━━ Provided material ━━
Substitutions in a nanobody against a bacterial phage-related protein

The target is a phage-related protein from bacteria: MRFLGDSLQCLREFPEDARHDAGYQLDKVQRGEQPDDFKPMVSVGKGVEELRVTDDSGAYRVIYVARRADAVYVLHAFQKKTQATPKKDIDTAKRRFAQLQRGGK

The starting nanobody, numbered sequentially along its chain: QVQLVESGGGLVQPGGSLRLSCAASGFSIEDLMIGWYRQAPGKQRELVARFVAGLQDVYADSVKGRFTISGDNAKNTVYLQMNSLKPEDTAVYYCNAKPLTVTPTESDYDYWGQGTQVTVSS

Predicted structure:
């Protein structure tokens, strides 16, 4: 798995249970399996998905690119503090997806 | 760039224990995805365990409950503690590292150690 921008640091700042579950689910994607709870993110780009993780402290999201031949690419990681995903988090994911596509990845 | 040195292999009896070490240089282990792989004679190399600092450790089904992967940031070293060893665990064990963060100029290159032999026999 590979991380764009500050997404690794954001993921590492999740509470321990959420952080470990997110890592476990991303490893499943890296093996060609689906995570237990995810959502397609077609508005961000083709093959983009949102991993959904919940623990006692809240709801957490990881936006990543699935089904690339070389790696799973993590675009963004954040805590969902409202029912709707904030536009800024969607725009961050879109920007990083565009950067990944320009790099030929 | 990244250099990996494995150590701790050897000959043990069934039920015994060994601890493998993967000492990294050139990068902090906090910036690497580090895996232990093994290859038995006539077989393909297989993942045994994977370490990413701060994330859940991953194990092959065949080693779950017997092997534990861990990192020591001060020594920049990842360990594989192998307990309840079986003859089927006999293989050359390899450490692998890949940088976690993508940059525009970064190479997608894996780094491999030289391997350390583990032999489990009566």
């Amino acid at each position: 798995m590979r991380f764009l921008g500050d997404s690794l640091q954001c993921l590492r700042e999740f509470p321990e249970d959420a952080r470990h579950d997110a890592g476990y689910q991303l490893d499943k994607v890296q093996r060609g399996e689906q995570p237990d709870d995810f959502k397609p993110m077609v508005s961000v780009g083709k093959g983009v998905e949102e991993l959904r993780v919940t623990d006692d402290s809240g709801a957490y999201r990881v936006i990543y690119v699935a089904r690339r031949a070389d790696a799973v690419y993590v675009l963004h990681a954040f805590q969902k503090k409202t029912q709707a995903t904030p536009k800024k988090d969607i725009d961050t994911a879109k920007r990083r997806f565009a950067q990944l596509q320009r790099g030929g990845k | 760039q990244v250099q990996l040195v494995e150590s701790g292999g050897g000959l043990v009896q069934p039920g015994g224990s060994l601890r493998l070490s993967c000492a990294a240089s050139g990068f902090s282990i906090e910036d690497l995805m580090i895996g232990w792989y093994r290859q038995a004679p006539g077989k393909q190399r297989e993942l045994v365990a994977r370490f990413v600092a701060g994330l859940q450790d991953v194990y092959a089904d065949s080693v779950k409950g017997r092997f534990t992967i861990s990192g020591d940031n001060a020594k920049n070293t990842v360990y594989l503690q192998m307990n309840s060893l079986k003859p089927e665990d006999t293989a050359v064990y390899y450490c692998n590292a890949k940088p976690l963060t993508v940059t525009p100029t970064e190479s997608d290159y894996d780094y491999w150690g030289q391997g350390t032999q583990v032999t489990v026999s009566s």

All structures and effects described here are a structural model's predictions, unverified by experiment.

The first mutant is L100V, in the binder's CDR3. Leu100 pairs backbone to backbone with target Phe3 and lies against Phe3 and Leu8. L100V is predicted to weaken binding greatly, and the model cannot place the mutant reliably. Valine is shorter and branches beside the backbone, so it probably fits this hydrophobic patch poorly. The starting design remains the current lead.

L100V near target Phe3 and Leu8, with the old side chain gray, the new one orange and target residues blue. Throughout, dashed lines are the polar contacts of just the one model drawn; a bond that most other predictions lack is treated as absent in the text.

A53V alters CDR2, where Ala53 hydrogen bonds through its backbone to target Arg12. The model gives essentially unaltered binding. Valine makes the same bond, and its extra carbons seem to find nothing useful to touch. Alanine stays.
━━━
• Problem to work on: Reproduce every record word for word.

• Answer to the exercise:
Substitutions in a nanobody against a bacterial phage-related protein

The target is a phage-related protein from bacteria: MRFLGDSLQCLREFPEDARHDAGYQLDKVQRGEQPDDFKPMVSVGKGVEELRVTDDSGAYRVIYVARRADAVYVLHAFQKKTQATPKKDIDTAKRRFAQLQRGGK

The starting nanobody, numbered sequentially along its chain: QVQLVESGGGLVQPGGSLRLSCAASGFSIEDLMIGWYRQAPGKQRELVARFVAGLQDVYADSVKGRFTISGDNAKNTVYLQMNSLKPEDTAVYYCNAKPLTVTPTESDYDYWGQGTQVTVSS

Predicted structure:
């Protein structure tokens, strides 16, 4: 798995249970399996998905690119503090997806 | 760039224990995805365990409950503690590292150690 921008640091700042579950689910994607709870993110780009993780402290999201031949690419990681995903988090994911596509990845 | 040195292999009896070490240089282990792989004679190399600092450790089904992967940031070293060893665990064990963060100029290159032999026999 590979991380764009500050997404690794954001993921590492999740509470321990959420952080470990997110890592476990991303490893499943890296093996060609689906995570237990995810959502397609077609508005961000083709093959983009949102991993959904919940623990006692809240709801957490990881936006990543699935089904690339070389790696799973993590675009963004954040805590969902409202029912709707904030536009800024969607725009961050879109920007990083565009950067990944320009790099030929 | 990244250099990996494995150590701790050897000959043990069934039920015994060994601890493998993967000492990294050139990068902090906090910036690497580090895996232990093994290859038995006539077989393909297989993942045994994977370490990413701060994330859940991953194990092959065949080693779950017997092997534990861990990192020591001060020594920049990842360990594989192998307990309840079986003859089927006999293989050359390899450490692998890949940088976690993508940059525009970064190479997608894996780094491999030289391997350390583990032999489990009566």
């Amino acid at each position: 798995m590979r991380f764009l921008g500050d997404s690794l640091q954001c993921l590492r700042e999740f509470p321990e249970d959420a952080r470990h579950d997110a890592g476990y689910q991303l490893d499943k994607v890296q093996r060609g399996e689906q995570p237990d709870d995810f959502k397609p993110m077609v508005s961000v780009g083709k093959g983009v998905e949102e991993l959904r993780v919940t623990d006692d402290s809240g709801a957490y999201r990881v936006i990543y690119v699935a089904r690339r031949a070389d790696a799973v690419y993590v675009l963004h990681a954040f805590q969902k503090k409202t029912q709707a995903t904030p536009k800024k988090d969607i725009d961050t994911a879109k920007r990083r997806f565009a950067q990944l596509q320009r790099g030929g990845k | 760039q990244v250099q990996l040195v494995e150590s701790g292999g050897g000959l043990v009896q069934p039920g015994g224990s060994l601890r493998l070490s993967c000492a990294a240089s050139g990068f902090s282990i906090e910036d690497l995805m580090i895996g232990w792989y093994r290859q038995a004679p006539g077989k393909q190399r297989e993942l045994v365990a994977r370490f990413v600092a701060g994330l859940q450790d991953v194990y092959a089904d065949s080693v779950k409950g017997r092997f534990t992967i861990s990192g020591d940031n001060a020594k920049n070293t990842v360990y594989l503690q192998m307990n309840s060893l079986k003859p089927e665990d006999t293989a050359v064990y390899y450490c692998n590292a890949k940088p976690l963060t993508v940059t525009p100029t970064e190479s997608d290159y894996d780094y491999w150690g030289q391997g350390t032999q583990v032999t489990v026999s009566s």

All structures and effects described here are a structural model's predictions, unverified by experiment.

The first mutant is L100V, in the binder's CDR3. Leu100 pairs backbone to backbone with target Phe3 and lies against Phe3 and Leu8. L100V is predicted to weaken binding greatly, and the model cannot place the mutant reliably. Valine is shorter and branches beside the backbone, so it probably fits this hydrophobic patch poorly. The starting design remains the current lead.

L100V near target Phe3 and Leu8, with the old side chain gray, the new one orange and target residues blue. Throughout, dashed lines are the polar contacts of just the one model drawn; a bond that most other predictions lack is treated as absent in the text.

A53V alters CDR2, where Ala53 hydrogen bonds through its backbone to target Arg12. The model gives essentially unaltered binding. Valine makes the same bond, and its extra carbons seem to find nothing useful to touch. Alanine stays.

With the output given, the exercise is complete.